- [WHAT IS REQUIRED]:
In the listing below, find each line with the string "computed" and return it.

- [GIVEN RECORDS]:
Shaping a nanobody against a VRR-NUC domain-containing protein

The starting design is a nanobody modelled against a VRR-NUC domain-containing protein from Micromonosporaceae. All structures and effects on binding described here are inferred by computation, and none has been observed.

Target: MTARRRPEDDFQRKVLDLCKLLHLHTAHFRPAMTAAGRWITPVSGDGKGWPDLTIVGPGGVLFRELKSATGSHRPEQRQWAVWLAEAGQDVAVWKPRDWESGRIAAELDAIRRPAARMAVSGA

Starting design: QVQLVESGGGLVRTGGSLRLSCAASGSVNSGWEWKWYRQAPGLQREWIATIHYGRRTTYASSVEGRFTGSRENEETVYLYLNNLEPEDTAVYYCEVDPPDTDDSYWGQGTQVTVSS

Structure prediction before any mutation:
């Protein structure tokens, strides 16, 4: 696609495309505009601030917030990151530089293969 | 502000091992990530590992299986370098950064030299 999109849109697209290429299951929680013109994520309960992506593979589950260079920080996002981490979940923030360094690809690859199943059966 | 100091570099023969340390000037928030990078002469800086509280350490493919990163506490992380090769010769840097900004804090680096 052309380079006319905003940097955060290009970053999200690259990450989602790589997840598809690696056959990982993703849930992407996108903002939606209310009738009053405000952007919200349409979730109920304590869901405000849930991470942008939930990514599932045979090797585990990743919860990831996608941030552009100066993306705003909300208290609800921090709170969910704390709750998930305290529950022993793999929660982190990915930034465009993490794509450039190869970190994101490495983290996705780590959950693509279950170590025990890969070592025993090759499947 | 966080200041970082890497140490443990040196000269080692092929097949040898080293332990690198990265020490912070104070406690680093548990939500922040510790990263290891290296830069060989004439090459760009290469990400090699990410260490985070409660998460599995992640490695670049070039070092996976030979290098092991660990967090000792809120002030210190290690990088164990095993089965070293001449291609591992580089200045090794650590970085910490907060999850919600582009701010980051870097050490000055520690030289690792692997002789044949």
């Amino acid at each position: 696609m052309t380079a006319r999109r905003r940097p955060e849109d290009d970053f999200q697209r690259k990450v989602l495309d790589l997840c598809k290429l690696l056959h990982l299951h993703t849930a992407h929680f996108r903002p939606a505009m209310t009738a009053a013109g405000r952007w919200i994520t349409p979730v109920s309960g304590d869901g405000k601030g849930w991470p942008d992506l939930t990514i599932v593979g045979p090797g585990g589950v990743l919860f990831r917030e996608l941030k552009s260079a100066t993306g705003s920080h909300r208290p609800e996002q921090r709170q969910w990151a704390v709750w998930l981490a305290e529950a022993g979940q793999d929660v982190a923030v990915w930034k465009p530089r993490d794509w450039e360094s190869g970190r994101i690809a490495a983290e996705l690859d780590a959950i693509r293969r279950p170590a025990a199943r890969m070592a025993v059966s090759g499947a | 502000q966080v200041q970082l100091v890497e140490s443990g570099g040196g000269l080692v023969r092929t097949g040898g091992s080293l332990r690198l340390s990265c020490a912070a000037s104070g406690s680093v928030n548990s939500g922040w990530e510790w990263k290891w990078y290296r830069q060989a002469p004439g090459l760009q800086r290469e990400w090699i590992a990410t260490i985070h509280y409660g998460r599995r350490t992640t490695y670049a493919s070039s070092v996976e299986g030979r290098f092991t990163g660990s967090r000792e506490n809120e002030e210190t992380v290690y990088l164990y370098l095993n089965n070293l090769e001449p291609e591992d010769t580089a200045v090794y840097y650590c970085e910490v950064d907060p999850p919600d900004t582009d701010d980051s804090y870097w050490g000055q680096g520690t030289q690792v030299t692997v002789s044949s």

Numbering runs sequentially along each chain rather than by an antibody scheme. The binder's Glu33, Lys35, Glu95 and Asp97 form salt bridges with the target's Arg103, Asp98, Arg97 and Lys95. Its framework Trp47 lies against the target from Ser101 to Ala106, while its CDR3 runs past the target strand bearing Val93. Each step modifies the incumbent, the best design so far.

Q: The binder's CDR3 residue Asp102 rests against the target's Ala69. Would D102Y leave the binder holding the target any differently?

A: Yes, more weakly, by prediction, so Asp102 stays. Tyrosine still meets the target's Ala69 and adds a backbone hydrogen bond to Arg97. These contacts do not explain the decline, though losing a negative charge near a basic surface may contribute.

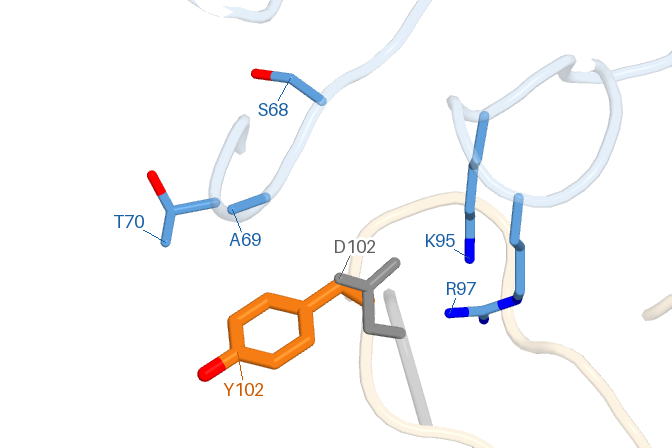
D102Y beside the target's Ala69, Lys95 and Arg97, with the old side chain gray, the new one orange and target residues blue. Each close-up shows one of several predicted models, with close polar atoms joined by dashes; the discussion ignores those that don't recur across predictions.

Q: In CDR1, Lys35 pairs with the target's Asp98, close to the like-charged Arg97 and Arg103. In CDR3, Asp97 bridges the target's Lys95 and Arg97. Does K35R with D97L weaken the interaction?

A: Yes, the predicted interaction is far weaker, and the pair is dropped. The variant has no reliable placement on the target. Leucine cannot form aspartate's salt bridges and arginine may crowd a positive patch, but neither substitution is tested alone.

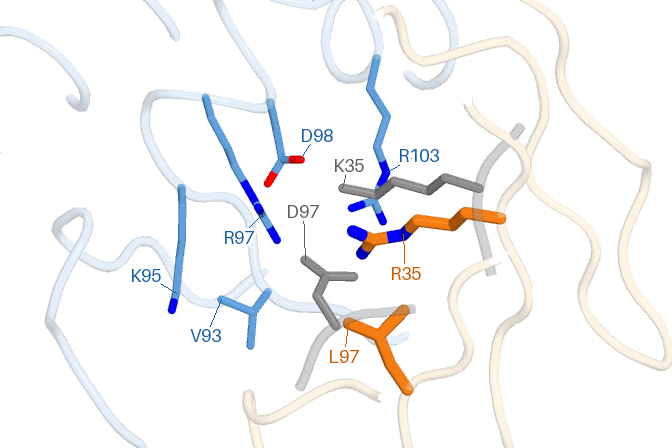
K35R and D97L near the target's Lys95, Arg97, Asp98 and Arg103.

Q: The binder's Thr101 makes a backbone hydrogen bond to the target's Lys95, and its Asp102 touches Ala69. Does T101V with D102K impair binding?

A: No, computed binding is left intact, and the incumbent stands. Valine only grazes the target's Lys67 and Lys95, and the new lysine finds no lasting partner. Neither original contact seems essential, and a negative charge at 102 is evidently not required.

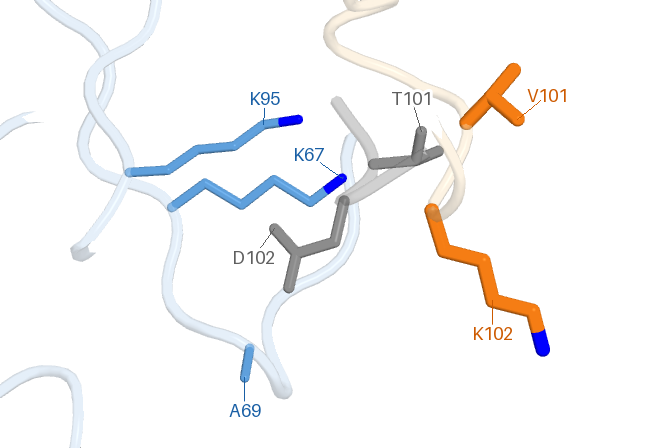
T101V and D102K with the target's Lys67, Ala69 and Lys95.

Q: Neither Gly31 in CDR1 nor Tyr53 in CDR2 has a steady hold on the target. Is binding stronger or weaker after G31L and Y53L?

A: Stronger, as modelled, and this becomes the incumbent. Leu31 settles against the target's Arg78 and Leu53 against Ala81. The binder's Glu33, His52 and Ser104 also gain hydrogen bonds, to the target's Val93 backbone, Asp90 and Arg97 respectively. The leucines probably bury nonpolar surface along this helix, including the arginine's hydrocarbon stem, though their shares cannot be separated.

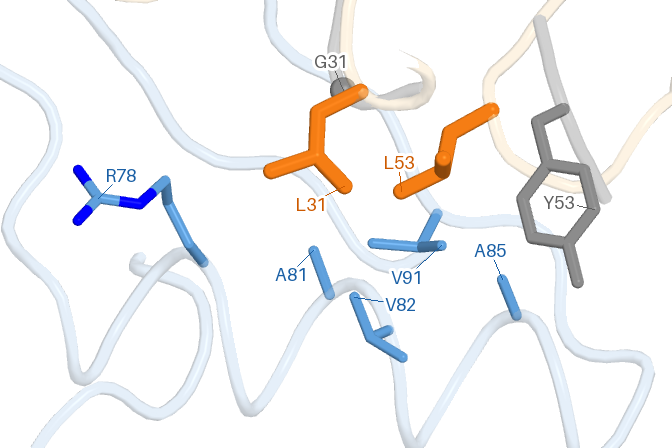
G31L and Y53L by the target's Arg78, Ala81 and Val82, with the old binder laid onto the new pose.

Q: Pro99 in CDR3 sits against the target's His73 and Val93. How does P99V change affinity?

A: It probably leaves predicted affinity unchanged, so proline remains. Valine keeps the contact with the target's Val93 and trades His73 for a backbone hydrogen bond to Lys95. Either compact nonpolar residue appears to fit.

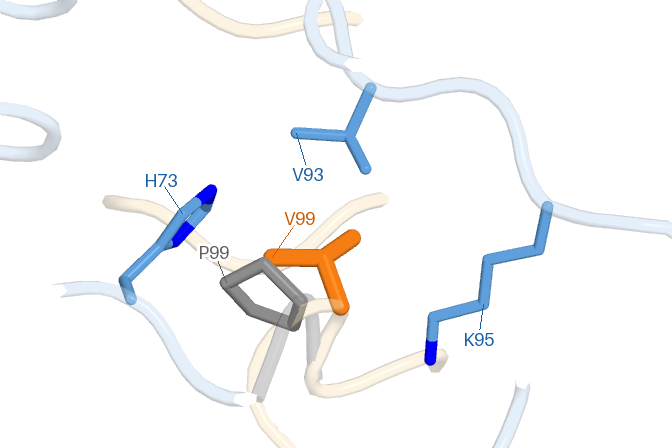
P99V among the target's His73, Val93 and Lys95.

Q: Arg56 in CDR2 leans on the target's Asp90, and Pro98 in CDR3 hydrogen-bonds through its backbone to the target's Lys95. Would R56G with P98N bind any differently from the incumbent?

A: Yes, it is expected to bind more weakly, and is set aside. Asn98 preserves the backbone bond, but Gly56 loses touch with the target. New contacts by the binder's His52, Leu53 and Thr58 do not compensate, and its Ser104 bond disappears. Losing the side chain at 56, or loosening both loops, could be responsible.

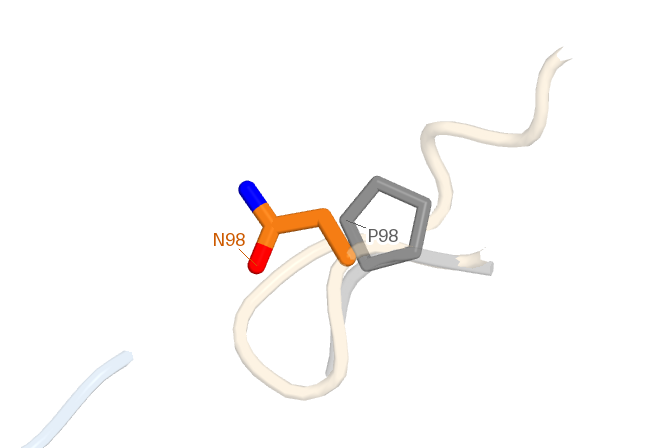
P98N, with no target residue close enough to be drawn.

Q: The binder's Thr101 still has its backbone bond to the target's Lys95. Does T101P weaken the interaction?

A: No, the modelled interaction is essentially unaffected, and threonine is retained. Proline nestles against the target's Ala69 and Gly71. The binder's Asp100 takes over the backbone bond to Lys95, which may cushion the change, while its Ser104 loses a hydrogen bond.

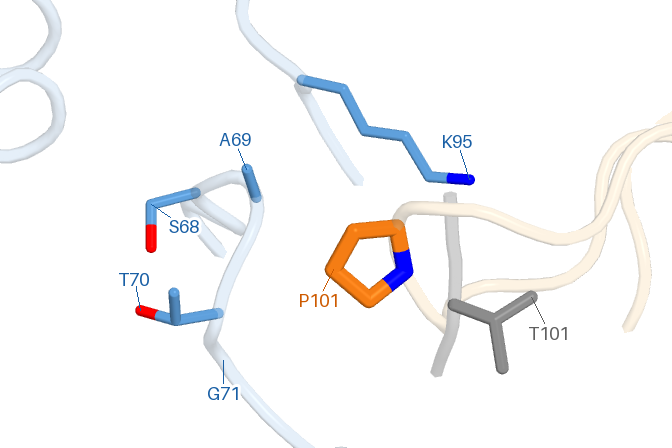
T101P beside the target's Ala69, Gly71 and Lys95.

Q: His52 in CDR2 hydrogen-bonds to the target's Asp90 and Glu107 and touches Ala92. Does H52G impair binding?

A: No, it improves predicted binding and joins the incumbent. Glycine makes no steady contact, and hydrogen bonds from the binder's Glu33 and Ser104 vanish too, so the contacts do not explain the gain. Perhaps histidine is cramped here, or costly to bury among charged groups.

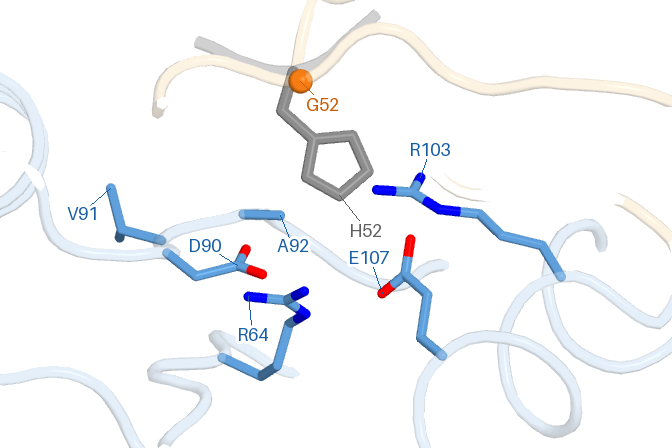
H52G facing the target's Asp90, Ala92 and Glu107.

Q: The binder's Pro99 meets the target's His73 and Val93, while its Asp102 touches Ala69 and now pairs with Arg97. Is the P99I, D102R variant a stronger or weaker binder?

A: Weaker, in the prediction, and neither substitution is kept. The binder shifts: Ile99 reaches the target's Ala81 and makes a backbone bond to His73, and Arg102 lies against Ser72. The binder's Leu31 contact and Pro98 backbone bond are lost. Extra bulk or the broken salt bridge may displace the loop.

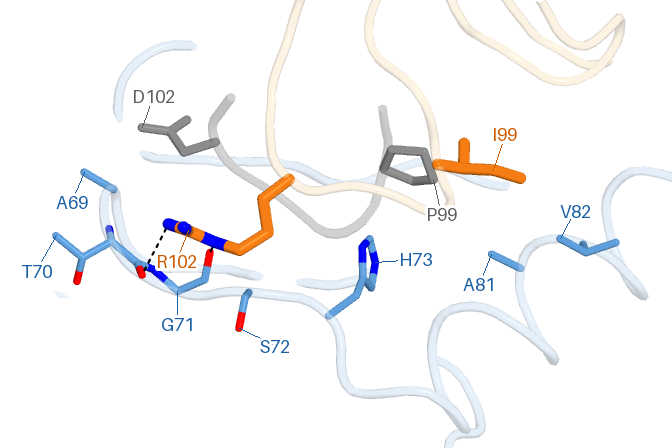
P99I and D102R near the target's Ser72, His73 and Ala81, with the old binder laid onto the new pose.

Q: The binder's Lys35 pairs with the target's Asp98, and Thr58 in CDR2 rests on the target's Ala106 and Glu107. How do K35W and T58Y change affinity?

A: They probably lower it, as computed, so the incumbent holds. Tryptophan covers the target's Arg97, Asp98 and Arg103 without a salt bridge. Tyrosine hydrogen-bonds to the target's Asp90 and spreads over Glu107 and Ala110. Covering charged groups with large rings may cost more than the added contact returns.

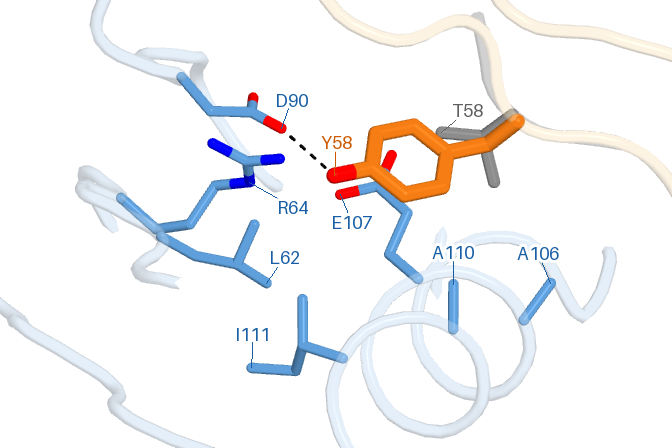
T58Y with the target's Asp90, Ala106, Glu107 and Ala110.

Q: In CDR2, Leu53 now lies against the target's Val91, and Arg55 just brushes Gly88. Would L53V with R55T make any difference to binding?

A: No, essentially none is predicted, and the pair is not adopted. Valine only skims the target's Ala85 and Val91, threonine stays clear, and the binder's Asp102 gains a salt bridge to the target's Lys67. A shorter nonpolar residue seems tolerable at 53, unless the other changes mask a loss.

- [ANSWER TO THE PROBLEM]:
A: No, computed binding is left intact, and the incumbent stands. Valine only grazes the target's Lys67 and Lys95, and the new lysine finds no lasting partner. Neither original contact seems essential, and a negative charge at 102 is evidently not required.
A: They probably lower it, as computed, so the incumbent holds. Tryptophan covers the target's Arg97, Asp98 and Arg103 without a salt bridge. Tyrosine hydrogen-bonds to the target's Asp90 and spreads over Glu107 and Ala110. Covering charged groups with large rings may cost more than the added contact returns.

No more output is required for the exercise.